CHAPTER IV
THE PULPIT AND THE PEW

When discoursing on the humours of old Scotch divines, I designedly recounted only such anecdotes as revealed the minister holding the “heft end” of the argument. In the present paper, which is wider in its scope, the honours will be found more equally divided, and the illustrations of the national character and humour laid under contribution will, on that account, prove not less entertaining and amusing.

To “get the better” of the minister has always meant fame of a kind—largely because of the rarity of such an achievement—and one can imagine how the parish would ring during the proverbial “nine days” with the fame of the old dame who, when her spiritual adviser called at her house to enquire of her the reason why recently she had suddenly turned “Seceder,” retorted, “Weel, ye just took a hale fortnicht to put Jonah into the whawl’s belly, and anither hale fortnicht to tak’ him oot; and what sort o’ fool’s preachin’ d’ye ca’ that?”

A Fifeshire laird, in a somewhat similar way, scored heavily against the minister of his parish. The latter had called on the laird to solicit a subscription from him to aid in putting a stove in the church, which, he said, the congregation found very cold. “Cauld, sir, cauld?” snorted the chief heritor; “then warm them up wi’ your doctrine, sir. John Knox never askit for a stove in his kirk.”

Equally pungent was the retort which issued from a country pew on the north of the Tay. “Ye’re sleepin’, John,” said the minister, pausing in the middle of a humdrum discourse, and looking hard in the direction of the drowsy member thus addressed—“Tak’ a snuff, John.” “Put the snuff in the sermon,” grunted John; and the broad grin that scampered over the upturned faces of the congregation showed how much the suggestion was deemed fit. But it is seldom the sleeper is found so wide-awake, if the expression will be allowed. His mental condition for the time being acts against the ready exercise of wit, and he is generally caught napping in a double sense. And, indeed, many who are popularly termed “pillars of the kirk,” might with equal appropriateness be termed sleepers. In a certain church in Forfarshire, there was no worse offender in this way than the minister’s own wife. One Sabbath she was actually asleep before the text was given out, a fact which her husband was not slow to observe. The minister had a quiet humour of his own; and the passage chosen for treatment that day had more than its original meaning to many present, when, “fixing his glassy eye” on the family pew he said, “The words, my brethren, to which I wish to direct your particular attention at the present time, are these—‘He giveth His beloved sleep.’”

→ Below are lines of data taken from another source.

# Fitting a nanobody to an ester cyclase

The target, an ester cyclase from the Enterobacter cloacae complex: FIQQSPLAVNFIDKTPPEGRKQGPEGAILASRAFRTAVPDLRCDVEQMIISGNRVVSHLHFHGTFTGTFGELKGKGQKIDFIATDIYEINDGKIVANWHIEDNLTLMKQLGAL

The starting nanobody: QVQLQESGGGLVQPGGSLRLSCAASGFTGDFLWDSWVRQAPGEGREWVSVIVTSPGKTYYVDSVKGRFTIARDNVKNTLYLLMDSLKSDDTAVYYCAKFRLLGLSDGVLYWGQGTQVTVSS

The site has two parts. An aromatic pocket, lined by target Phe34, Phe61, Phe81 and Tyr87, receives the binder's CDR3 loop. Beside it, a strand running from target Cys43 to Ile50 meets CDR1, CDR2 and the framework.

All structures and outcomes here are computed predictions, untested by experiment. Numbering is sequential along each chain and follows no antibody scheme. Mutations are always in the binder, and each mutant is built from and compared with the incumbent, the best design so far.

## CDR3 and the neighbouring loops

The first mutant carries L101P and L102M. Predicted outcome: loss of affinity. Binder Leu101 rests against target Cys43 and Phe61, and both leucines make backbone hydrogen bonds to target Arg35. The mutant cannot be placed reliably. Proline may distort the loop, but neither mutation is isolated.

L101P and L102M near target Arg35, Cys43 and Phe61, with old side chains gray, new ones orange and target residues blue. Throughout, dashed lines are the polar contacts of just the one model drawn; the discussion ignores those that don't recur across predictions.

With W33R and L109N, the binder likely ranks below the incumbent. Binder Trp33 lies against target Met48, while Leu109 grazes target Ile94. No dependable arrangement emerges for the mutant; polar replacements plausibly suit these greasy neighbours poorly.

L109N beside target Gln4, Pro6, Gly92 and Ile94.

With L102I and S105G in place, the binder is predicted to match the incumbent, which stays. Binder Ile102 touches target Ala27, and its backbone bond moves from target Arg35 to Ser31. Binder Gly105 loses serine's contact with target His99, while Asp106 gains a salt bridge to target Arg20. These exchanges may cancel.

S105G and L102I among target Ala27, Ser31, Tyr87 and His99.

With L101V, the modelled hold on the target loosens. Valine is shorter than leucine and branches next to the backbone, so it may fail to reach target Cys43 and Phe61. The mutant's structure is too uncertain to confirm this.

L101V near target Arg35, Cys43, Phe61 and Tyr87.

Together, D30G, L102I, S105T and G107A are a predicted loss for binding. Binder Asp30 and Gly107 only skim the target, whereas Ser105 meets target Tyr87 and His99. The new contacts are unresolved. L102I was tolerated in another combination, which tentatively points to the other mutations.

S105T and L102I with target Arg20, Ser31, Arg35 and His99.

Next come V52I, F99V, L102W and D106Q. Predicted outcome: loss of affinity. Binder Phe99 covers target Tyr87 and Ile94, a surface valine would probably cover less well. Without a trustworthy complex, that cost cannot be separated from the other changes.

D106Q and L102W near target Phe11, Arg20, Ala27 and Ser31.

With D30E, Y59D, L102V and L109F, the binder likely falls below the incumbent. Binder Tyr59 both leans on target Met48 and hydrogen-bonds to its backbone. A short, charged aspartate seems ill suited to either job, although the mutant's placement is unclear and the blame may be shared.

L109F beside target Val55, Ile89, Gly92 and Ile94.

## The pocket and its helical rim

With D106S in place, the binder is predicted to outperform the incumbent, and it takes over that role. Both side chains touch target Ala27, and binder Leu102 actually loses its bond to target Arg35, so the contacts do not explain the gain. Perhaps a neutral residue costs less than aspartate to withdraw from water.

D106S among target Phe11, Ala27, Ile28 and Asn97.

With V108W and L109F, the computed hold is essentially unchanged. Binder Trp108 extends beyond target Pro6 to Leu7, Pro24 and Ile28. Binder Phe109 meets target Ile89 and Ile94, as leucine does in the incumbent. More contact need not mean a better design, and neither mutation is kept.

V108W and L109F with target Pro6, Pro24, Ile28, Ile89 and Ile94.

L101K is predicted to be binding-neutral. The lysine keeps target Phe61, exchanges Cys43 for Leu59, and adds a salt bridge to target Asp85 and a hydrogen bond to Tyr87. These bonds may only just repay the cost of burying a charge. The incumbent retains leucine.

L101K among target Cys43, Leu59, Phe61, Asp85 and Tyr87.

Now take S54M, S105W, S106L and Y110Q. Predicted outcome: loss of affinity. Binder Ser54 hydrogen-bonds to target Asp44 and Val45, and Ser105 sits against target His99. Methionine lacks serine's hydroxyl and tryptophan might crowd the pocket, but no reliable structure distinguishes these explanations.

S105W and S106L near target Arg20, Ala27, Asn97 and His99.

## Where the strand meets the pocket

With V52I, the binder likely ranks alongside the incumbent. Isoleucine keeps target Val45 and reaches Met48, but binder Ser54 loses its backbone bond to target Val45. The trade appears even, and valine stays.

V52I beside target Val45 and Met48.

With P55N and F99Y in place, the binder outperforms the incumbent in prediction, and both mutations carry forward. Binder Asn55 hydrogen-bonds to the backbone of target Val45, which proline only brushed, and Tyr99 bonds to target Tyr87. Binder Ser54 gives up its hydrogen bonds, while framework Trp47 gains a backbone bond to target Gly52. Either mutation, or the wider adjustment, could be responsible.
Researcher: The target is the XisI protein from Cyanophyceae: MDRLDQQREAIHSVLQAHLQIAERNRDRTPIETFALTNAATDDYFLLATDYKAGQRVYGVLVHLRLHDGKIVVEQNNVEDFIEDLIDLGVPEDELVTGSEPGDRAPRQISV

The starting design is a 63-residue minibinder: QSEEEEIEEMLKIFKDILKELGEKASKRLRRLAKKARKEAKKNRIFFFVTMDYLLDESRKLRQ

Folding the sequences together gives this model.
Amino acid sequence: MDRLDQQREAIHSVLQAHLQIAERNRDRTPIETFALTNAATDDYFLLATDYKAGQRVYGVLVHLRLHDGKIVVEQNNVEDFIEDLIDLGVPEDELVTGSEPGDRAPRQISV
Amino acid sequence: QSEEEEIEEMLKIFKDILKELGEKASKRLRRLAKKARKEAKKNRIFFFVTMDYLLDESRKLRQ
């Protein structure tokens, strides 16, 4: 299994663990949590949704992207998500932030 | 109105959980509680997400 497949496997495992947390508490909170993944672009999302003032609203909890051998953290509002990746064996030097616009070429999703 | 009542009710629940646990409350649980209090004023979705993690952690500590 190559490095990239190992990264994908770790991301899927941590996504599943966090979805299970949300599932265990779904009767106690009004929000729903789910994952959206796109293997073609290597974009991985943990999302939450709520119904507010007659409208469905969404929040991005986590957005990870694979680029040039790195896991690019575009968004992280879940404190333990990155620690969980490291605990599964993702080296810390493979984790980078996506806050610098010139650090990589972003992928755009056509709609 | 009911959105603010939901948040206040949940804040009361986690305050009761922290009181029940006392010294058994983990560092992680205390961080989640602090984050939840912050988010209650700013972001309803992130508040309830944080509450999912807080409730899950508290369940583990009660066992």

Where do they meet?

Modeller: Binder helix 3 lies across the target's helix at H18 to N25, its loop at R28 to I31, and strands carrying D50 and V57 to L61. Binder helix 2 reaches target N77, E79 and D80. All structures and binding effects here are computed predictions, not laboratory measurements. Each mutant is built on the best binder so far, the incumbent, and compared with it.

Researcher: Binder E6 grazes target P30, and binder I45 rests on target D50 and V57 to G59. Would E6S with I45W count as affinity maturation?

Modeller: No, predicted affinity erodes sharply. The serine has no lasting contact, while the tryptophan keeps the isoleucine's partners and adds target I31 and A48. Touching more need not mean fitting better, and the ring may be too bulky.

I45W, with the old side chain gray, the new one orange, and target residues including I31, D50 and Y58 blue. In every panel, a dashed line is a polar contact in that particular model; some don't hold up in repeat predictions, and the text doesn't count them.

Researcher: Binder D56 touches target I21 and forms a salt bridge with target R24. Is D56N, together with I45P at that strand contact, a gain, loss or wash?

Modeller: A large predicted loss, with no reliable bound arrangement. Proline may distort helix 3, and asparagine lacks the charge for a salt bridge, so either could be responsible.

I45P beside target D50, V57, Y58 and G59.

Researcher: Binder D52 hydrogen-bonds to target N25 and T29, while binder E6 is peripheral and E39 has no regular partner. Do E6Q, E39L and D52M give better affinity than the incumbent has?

Some folks apparently make a mistake in not taking their nightcaps to church with them. It has been told of a Dumbartonshire cattle-dealer that, going to hear (?) a young minister of repute who was preaching for a day in the parish kirk at Bonhill, immediately after the opening devotional services and the reading of chapter, he spread his hands on the book-board, forming them into a temporary pillow, on which he laid his drowsy head and prepared to enjoy a comfortable “snooze.” The preacher’s voice was powerful, and the style of his declamation such as to admit of considerable grandiloquence. Accordingly, after some minutes, minister and people were attracted by Bauldy raising his head just a little, and saying, quite audibly, “Ye’re just fully lood for me—ay, fully lood.” He laid down his head again, and the preacher, proceeding, waxed more eloquent and more vociferous as he warmed with his theme. At length, after a grand burst which closed some great passage, Bauldy sat right bolt up, and looking up at the minister, said, “Hang it! ye’re far ower lood. There’s nae mortal man could sleep wi’ a noise like that.”

It is frequently only one step from the sleeping to the wide-awake members, and, the latter being preferable company, we will now see how some of those have conducted themselves. Perhaps the prejudice against read sermons lingered longer in Scotland than anywhere else; and, of course, it was among the class that distinguished clearly between the legitimate uses of a pew and a bed that the individuals who concerned themselves in these matters were found.

“Eh, he’s a grand preacher!” whispered an old spinster to her sister, as they listened for the first time to a young minister.

“Wheesht! Bell,” was the reply, “he’s readin’!”

“Readin’, is he?” said the eulogist, changing her tone. “The paltry fellow! We’ll gang hame, Jenny, and read our Book.”